Are the government’s law reform advisers undermining marriage by proposing intestacy benefits for cohabitants? Or is the Law Commission simply trying to save money?
Most readers of this blog will know that there is no such thing as a “common-law spouse”. However, people who live together as a couple, but who are not married or in a civil partnership, can – and should – make wills to ensure that the survivor receives on death whatever the first-to-die regards as appropriate. That is because an unmarried or unregistered cohabitant will not receive a legacy under the intestacy laws, which govern what happens when someone dies without leaving a valid will.
What’s perhaps less well known is that the survivor of unmarried or unregistered cohabitants who have been living together “as man and wife” or ”as civil partners” for at least two years immediately before one of them dies can claim reasonable family provision under the Inheritance (Provision for Family and Dependants) Act 1975. But that may require legal action and will certainly involve paying for lawyers.

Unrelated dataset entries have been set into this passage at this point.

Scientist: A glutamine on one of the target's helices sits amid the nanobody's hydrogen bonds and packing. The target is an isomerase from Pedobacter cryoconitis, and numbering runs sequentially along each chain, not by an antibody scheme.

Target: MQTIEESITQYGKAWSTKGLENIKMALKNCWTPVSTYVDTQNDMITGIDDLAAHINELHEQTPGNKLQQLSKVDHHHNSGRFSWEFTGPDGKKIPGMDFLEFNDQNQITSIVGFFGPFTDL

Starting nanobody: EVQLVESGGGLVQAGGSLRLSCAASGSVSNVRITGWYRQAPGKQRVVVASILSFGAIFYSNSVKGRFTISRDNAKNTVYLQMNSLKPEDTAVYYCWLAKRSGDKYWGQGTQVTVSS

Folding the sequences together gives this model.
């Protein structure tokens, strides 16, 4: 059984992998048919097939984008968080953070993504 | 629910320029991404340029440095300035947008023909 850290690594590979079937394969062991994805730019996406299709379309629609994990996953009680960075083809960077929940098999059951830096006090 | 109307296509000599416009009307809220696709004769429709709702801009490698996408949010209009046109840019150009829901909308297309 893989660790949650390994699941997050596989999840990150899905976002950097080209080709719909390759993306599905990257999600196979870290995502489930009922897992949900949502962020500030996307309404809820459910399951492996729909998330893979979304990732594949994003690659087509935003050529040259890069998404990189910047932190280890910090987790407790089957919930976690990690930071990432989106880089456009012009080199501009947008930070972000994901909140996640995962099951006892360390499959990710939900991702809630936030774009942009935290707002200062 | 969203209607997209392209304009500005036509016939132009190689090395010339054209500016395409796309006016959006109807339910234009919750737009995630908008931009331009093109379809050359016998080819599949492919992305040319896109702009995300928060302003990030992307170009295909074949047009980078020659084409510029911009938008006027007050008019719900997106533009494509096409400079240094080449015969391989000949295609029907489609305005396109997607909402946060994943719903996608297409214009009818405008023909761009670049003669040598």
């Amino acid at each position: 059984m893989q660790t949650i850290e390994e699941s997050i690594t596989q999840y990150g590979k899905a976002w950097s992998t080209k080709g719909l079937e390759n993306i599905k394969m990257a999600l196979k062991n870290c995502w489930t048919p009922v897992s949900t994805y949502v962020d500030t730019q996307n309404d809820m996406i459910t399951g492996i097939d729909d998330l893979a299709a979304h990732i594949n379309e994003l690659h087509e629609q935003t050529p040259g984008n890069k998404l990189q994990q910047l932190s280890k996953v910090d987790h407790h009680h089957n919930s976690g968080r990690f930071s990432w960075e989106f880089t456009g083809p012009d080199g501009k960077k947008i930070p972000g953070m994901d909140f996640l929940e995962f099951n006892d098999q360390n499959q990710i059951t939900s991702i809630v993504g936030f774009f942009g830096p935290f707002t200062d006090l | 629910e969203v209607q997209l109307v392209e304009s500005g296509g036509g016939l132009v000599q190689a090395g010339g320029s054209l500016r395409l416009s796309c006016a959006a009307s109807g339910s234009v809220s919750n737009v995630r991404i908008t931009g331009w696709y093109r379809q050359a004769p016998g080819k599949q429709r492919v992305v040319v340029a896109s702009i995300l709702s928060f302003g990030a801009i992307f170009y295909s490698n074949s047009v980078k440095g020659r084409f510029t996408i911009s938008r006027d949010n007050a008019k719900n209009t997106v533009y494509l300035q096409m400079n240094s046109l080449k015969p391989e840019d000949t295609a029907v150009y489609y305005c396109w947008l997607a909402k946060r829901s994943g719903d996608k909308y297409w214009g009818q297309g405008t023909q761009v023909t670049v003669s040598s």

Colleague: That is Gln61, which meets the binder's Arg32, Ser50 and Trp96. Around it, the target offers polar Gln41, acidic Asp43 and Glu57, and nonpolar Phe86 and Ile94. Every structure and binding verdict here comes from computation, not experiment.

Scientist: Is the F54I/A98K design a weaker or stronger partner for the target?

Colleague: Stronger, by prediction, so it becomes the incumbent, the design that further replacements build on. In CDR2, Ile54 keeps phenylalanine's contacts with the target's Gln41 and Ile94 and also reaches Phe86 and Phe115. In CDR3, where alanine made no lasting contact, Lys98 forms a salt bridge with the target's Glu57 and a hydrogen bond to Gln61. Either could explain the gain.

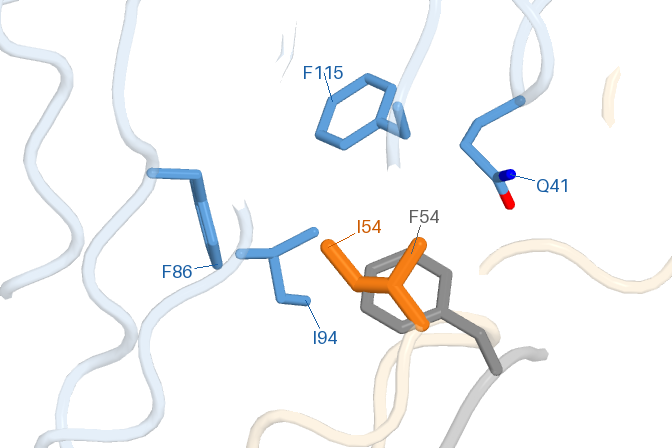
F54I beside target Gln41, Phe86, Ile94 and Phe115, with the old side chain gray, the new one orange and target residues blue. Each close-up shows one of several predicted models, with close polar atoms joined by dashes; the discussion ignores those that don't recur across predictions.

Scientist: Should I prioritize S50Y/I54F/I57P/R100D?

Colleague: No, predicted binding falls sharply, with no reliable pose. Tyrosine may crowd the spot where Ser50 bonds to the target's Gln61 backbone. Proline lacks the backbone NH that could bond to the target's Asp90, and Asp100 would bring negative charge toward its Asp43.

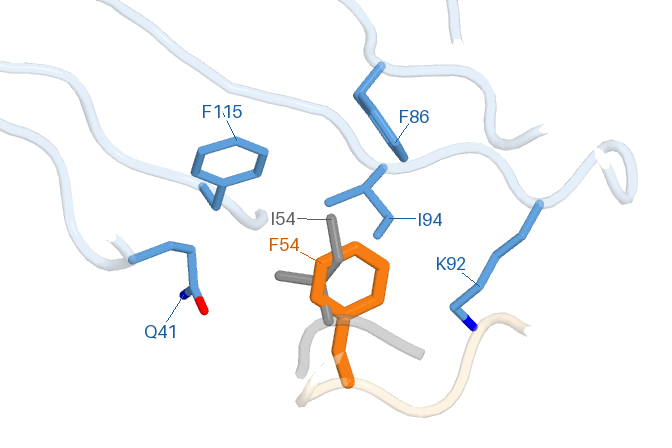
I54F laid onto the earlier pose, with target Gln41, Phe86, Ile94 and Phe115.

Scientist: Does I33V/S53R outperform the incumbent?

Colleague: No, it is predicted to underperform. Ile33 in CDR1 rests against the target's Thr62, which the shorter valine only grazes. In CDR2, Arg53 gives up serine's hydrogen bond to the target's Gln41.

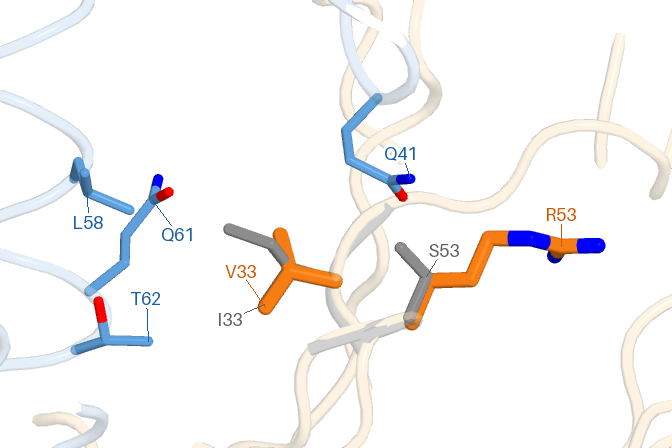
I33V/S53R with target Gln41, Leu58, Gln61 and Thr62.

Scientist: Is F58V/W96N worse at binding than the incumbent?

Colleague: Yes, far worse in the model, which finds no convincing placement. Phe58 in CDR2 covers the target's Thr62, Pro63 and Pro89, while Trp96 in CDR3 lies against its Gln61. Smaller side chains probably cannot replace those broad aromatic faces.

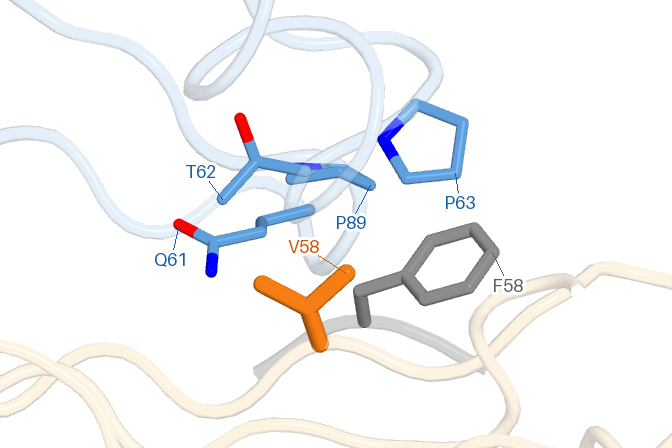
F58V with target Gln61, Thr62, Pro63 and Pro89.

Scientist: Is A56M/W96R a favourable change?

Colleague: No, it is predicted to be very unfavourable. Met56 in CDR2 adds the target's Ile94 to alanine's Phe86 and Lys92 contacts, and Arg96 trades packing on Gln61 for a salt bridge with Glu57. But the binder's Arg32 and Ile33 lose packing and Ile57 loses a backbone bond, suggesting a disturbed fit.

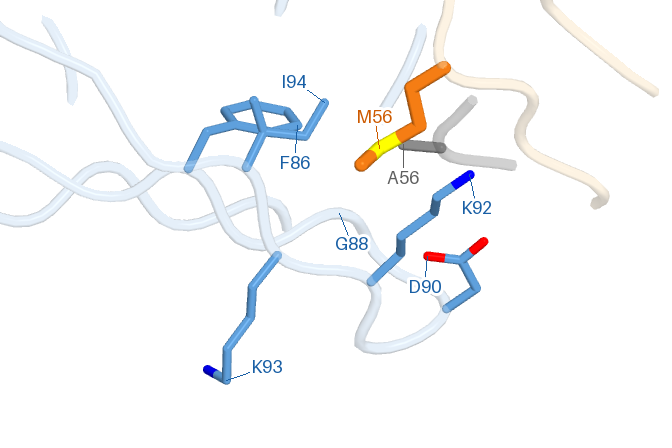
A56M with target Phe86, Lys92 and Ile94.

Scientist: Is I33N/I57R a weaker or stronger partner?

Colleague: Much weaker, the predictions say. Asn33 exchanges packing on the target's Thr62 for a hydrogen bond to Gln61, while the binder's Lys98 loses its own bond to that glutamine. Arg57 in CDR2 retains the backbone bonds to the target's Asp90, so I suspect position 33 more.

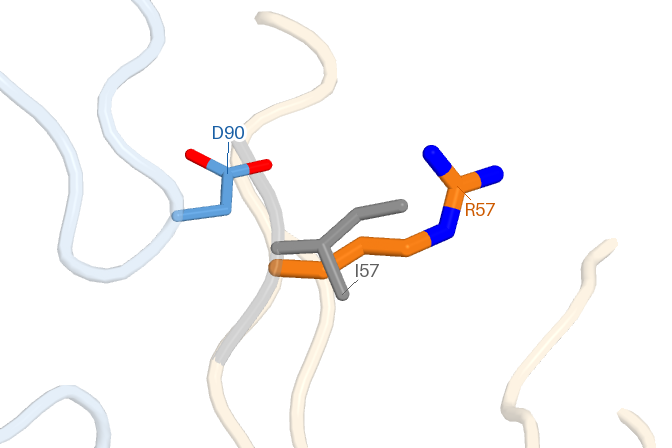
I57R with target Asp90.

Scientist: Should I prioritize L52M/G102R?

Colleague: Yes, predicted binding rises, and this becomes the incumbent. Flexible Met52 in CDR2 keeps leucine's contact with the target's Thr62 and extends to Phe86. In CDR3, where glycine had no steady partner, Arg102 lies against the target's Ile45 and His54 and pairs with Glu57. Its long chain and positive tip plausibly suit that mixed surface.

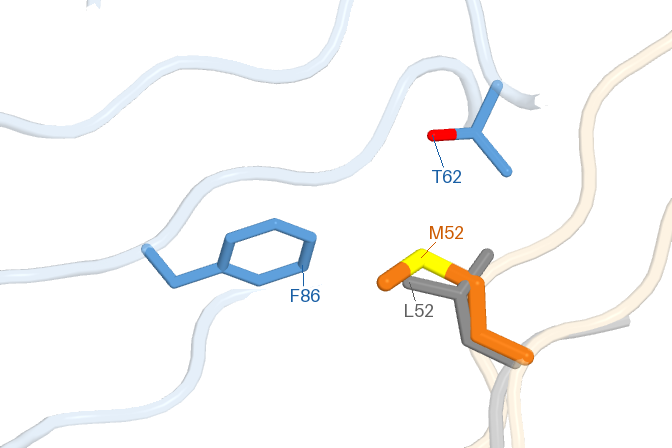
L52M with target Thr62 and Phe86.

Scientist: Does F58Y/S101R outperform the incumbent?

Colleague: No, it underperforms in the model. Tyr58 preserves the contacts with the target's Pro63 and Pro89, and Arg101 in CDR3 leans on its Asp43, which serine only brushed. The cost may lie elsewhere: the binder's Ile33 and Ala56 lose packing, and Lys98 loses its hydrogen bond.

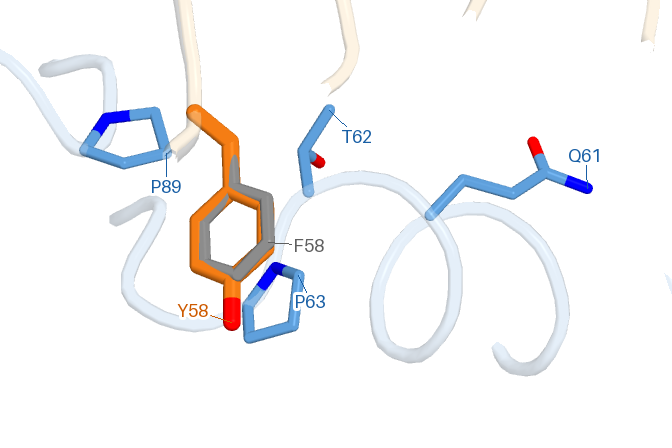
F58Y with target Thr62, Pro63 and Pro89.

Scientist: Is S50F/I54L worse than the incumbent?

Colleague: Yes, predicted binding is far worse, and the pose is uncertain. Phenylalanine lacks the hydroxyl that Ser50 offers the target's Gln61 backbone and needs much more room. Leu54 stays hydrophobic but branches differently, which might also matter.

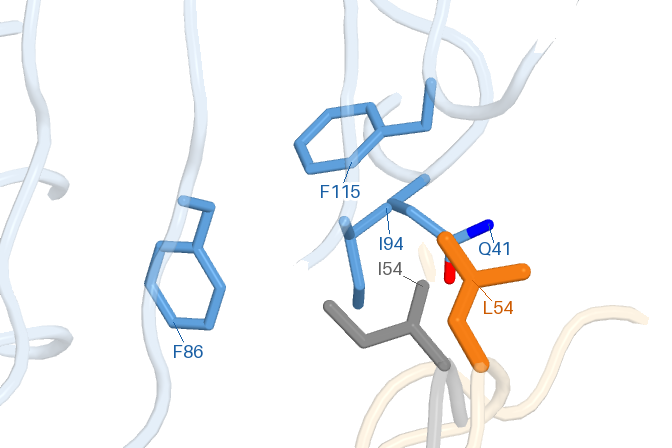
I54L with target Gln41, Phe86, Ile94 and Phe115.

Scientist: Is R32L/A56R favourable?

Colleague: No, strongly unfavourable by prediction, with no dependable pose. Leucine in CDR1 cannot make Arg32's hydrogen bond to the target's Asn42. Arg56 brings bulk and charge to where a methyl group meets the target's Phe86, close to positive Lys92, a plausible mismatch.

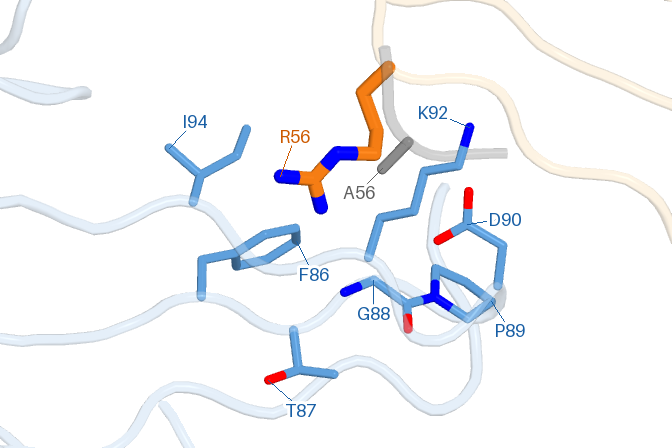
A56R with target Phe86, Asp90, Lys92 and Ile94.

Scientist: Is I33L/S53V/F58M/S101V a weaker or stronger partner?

So the Law Commission is provisionally proposing that the law should say what many people think it says already. The survivor of two cohabitants would receive the same as a surviving spouse if the couple had lived together for at least five years before the death. If they had cohabited for less than five years but more than two years, the survivor would receive half. If they were the parents of a child, there would be no minimum duration requirement.
Back to my question: does this undermine marriage? The Law Commission says not: are people really not going to get married if what is now discretionary becomes automatic? Maybe not. But I suspect it will undermine will-writing.